Chair Dip (4 sets of 12) How To: For this exercise you will need a chair. Start with your arms straight behind you. Bend your arms, lowering your body. Come back to start. (To make it harder, straighten your legs out in front of you.)

Shoulder Taps (4 sets of 12 each side) How To: Begin in a plank position. Arms straight and shoulder width apart. Make sure to keep your bum down! Bring your right arm to your left shoulder. Switch arms.

Burpee (4 sets of 12) How To: Start standing up. Drop to the floor and place your arms in push-up position and jet your legs out behind you. Bring your legs back to squat position and jump up. Note: To make it harder, do a push up before you bring your legs back in.

 

LEGS


Jump lunges (4 sets of 12 each side) How To: Squat down with your back straight and a neutral spine. Jump, keeping your legs straight. Land back in your starting squat position.

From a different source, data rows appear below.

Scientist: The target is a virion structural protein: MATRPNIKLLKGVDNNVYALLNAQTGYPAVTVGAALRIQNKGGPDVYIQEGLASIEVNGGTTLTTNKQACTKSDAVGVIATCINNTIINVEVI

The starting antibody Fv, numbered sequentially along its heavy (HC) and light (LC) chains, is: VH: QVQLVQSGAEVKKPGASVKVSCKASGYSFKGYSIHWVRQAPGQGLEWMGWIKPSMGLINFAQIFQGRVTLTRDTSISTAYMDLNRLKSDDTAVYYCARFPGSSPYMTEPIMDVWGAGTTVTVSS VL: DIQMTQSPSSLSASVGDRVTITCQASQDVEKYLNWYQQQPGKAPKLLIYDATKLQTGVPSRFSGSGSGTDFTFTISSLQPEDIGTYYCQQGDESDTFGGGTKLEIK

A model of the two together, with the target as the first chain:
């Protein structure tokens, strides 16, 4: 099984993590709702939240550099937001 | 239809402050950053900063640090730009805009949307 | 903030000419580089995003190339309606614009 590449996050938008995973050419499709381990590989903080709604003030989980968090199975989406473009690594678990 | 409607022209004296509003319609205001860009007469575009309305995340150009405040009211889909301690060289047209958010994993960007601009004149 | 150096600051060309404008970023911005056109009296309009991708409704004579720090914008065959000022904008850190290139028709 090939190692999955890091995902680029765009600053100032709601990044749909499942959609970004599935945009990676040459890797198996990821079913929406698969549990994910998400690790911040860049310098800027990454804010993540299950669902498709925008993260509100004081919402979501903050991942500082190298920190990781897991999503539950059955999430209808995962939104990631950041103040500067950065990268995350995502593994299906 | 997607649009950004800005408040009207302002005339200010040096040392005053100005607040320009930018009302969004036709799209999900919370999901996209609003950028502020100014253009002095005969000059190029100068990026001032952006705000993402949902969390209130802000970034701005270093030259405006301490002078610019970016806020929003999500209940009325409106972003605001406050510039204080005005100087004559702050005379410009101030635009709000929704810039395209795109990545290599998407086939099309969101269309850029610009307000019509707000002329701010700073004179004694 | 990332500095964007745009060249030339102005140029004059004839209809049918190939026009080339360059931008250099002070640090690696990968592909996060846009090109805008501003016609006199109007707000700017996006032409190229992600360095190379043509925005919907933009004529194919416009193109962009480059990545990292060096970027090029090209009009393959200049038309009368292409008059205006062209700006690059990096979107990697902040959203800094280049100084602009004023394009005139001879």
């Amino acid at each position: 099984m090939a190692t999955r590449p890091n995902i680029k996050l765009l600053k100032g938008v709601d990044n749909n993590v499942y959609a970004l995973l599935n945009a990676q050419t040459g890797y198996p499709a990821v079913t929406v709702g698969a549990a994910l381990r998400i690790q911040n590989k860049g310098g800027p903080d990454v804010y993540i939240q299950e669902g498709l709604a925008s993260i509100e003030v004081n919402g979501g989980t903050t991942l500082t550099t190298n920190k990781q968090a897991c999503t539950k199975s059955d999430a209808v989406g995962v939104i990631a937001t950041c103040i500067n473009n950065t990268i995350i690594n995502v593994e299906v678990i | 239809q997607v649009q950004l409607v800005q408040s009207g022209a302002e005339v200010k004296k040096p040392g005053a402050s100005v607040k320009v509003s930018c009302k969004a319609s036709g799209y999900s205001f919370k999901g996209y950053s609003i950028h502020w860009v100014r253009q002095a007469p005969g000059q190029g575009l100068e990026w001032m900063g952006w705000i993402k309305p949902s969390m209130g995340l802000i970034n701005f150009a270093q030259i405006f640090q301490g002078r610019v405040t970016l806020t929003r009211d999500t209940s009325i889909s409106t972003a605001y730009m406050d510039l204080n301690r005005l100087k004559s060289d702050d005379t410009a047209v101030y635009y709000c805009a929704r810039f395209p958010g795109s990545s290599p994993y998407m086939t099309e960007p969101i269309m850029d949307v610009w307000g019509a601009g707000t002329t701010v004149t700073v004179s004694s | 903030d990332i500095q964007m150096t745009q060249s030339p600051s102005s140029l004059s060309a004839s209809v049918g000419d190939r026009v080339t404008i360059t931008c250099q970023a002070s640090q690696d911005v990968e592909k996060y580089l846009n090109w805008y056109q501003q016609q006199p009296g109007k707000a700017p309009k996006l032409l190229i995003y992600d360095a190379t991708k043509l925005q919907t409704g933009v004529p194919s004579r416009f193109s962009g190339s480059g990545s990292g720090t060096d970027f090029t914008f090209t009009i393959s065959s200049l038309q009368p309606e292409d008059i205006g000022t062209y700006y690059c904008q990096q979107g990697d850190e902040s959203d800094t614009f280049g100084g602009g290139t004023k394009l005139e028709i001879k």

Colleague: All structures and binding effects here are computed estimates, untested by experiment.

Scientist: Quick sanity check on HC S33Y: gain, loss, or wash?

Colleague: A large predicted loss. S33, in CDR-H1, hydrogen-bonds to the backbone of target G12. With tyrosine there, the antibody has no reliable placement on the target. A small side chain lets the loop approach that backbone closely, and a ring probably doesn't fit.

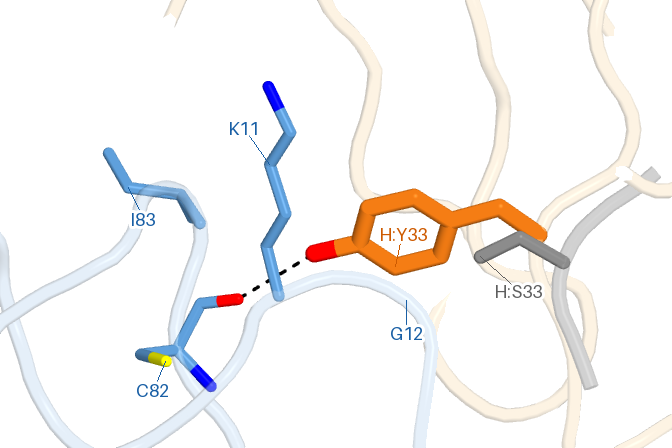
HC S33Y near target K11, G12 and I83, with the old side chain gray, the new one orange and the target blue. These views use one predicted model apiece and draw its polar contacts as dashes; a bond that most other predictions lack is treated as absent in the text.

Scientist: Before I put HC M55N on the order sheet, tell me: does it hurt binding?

Sumo squats (4 sets of 12) How To: Feet should be wider than shoulder width apart and turned out. Bend until your thighs are parallel with the ground. To make it harder, grab some weights and hold as you squat.

Calf raises (4 sets of 12) How To: Stand with your feet parallel, shoulder width apart and your hands on your hips. Raise to the balls of your feet. Return to starting position.
Note: To make it harder, raise to the balls of your feet, hold and pulse.

X Jumps (4 sets of 12) How To: Squat down with your back straight and a neutral spine. Cross both arms in front of you, jump with legs and arms out, making an "X" in the air. Land back in your starting squat position.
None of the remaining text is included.